→ Items listed in a dataset:

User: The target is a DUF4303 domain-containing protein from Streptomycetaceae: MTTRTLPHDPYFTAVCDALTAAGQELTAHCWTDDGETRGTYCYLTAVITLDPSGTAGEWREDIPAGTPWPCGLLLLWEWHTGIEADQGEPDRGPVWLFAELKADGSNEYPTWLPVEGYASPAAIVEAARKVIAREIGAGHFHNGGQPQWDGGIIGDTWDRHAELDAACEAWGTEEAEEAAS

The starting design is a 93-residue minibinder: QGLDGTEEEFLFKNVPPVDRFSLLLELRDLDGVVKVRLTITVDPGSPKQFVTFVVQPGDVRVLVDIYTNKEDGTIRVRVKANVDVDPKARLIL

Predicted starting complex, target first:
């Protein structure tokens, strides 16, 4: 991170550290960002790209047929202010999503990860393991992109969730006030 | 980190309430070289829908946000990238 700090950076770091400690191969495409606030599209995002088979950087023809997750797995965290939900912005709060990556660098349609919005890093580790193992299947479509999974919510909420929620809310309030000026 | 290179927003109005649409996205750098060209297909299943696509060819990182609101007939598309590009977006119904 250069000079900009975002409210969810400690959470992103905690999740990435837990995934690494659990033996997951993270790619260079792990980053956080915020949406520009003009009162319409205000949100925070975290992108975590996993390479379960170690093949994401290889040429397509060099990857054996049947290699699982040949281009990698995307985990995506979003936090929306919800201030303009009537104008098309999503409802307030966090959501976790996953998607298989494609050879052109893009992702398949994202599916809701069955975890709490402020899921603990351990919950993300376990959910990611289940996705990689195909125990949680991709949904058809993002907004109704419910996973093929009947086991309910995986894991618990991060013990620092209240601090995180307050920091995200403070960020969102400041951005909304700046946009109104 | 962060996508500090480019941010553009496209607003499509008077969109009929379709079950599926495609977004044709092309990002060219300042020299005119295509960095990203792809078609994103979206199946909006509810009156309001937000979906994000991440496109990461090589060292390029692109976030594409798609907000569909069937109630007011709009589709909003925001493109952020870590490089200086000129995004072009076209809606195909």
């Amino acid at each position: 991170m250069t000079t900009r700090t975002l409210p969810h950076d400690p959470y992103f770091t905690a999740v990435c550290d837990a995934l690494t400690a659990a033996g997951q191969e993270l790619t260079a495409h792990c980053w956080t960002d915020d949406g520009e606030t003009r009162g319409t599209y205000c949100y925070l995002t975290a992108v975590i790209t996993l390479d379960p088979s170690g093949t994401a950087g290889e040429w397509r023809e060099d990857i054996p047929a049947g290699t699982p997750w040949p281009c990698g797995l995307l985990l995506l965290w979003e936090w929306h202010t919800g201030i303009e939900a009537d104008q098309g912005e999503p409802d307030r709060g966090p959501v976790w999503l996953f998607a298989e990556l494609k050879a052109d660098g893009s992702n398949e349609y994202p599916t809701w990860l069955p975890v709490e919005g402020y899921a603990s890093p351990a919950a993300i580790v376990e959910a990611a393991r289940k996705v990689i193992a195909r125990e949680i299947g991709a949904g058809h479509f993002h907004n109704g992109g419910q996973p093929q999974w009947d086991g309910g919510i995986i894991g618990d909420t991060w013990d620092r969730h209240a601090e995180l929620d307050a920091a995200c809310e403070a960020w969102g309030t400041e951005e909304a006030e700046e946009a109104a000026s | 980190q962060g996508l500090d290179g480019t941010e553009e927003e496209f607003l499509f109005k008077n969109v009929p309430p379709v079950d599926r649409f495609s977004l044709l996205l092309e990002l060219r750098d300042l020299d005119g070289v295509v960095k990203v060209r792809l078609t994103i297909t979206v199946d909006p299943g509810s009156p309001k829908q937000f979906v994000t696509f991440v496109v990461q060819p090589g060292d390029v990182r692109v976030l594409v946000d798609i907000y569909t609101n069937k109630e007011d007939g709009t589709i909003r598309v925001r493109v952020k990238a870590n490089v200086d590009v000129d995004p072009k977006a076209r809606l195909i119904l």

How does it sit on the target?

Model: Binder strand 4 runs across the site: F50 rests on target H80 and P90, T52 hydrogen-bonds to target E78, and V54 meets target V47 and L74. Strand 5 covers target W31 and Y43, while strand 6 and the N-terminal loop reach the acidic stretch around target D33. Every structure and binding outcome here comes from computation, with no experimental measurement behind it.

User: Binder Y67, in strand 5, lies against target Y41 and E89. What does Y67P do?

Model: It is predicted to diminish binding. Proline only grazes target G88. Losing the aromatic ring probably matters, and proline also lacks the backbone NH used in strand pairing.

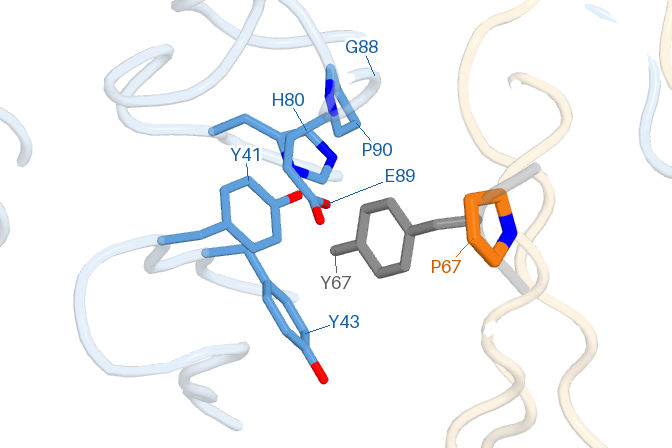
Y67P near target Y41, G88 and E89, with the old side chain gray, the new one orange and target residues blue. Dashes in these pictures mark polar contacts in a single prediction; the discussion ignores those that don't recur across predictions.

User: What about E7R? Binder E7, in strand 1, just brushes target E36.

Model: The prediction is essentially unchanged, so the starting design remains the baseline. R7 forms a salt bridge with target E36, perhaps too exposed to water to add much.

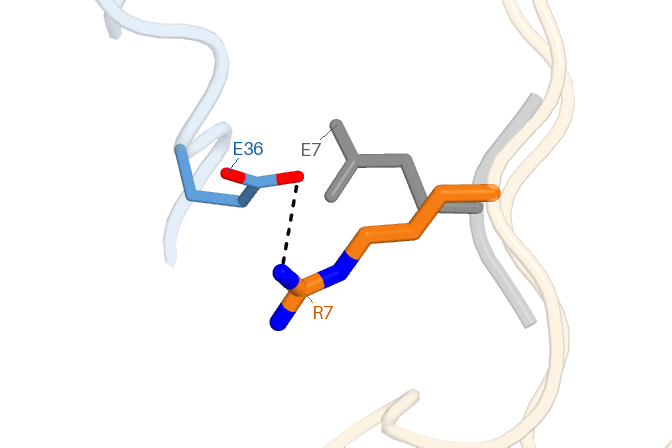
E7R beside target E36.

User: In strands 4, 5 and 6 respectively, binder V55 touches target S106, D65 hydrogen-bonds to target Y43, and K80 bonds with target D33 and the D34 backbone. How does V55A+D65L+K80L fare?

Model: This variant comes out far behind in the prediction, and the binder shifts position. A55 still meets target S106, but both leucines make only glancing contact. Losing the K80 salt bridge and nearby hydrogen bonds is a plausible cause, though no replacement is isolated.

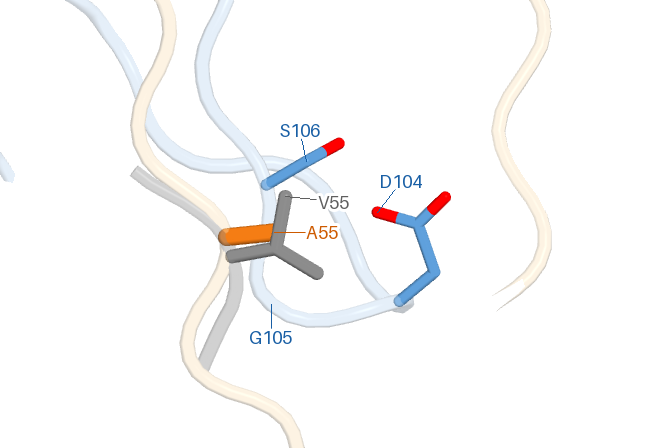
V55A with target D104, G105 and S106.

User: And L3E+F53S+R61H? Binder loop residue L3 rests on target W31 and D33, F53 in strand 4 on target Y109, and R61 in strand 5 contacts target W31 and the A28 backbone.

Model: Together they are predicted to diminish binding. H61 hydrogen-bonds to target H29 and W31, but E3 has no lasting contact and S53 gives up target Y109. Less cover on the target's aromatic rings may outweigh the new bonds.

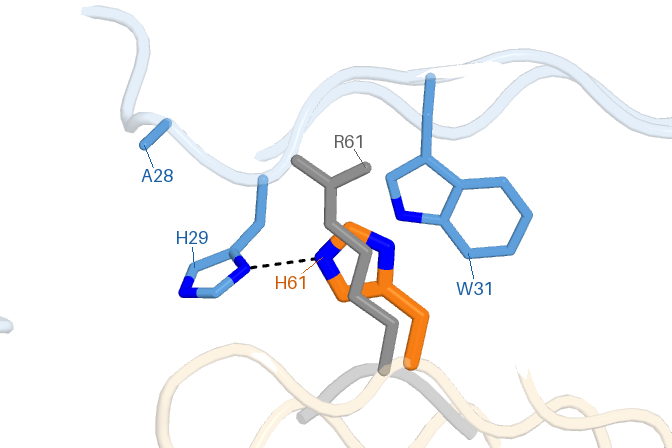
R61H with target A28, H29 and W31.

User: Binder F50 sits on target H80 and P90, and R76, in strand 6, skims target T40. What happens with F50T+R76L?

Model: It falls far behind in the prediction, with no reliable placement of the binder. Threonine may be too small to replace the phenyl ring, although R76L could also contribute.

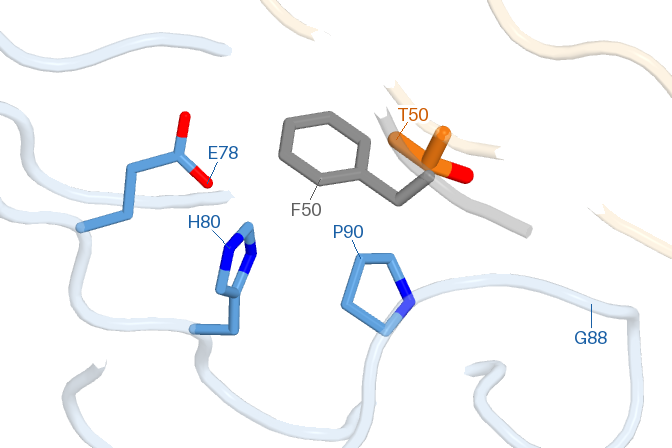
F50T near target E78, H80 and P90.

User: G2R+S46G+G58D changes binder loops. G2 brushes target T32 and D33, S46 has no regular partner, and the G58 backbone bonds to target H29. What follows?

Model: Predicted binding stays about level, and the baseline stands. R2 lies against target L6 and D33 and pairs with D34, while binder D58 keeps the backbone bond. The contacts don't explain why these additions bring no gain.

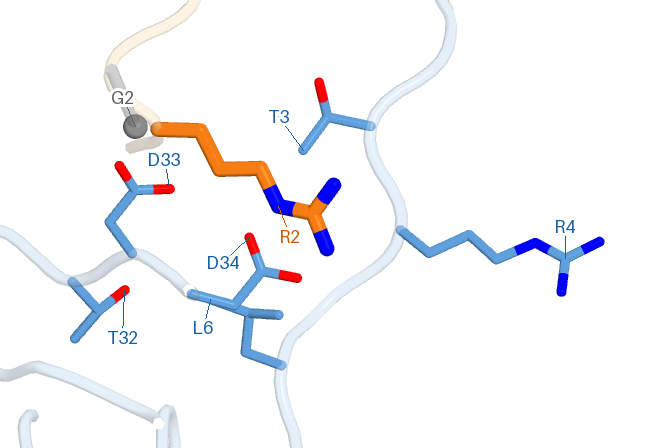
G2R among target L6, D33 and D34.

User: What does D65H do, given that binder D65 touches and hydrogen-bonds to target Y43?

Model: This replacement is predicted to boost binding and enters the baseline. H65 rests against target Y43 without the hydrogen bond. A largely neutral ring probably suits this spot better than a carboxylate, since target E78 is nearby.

→ Required action: Find the line that contains "Model: Predicted binding" and repeat it, along with every line after it to the end of the data, exactly; drop the pictures.

→ Worked solution:
Model: Predicted binding stays about level, and the baseline stands. R2 lies against target L6 and D33 and pairs with D34, while binder D58 keeps the backbone bond. The contacts don't explain why these additions bring no gain.

G2R among target L6, D33 and D34.

User: What does D65H do, given that binder D65 touches and hydrogen-bonds to target Y43?

Model: This replacement is predicted to boost binding and enters the baseline. H65 rests against target Y43 without the hydrogen bond. A largely neutral ring probably suits this spot better than a carboxylate, since target E78 is nearby.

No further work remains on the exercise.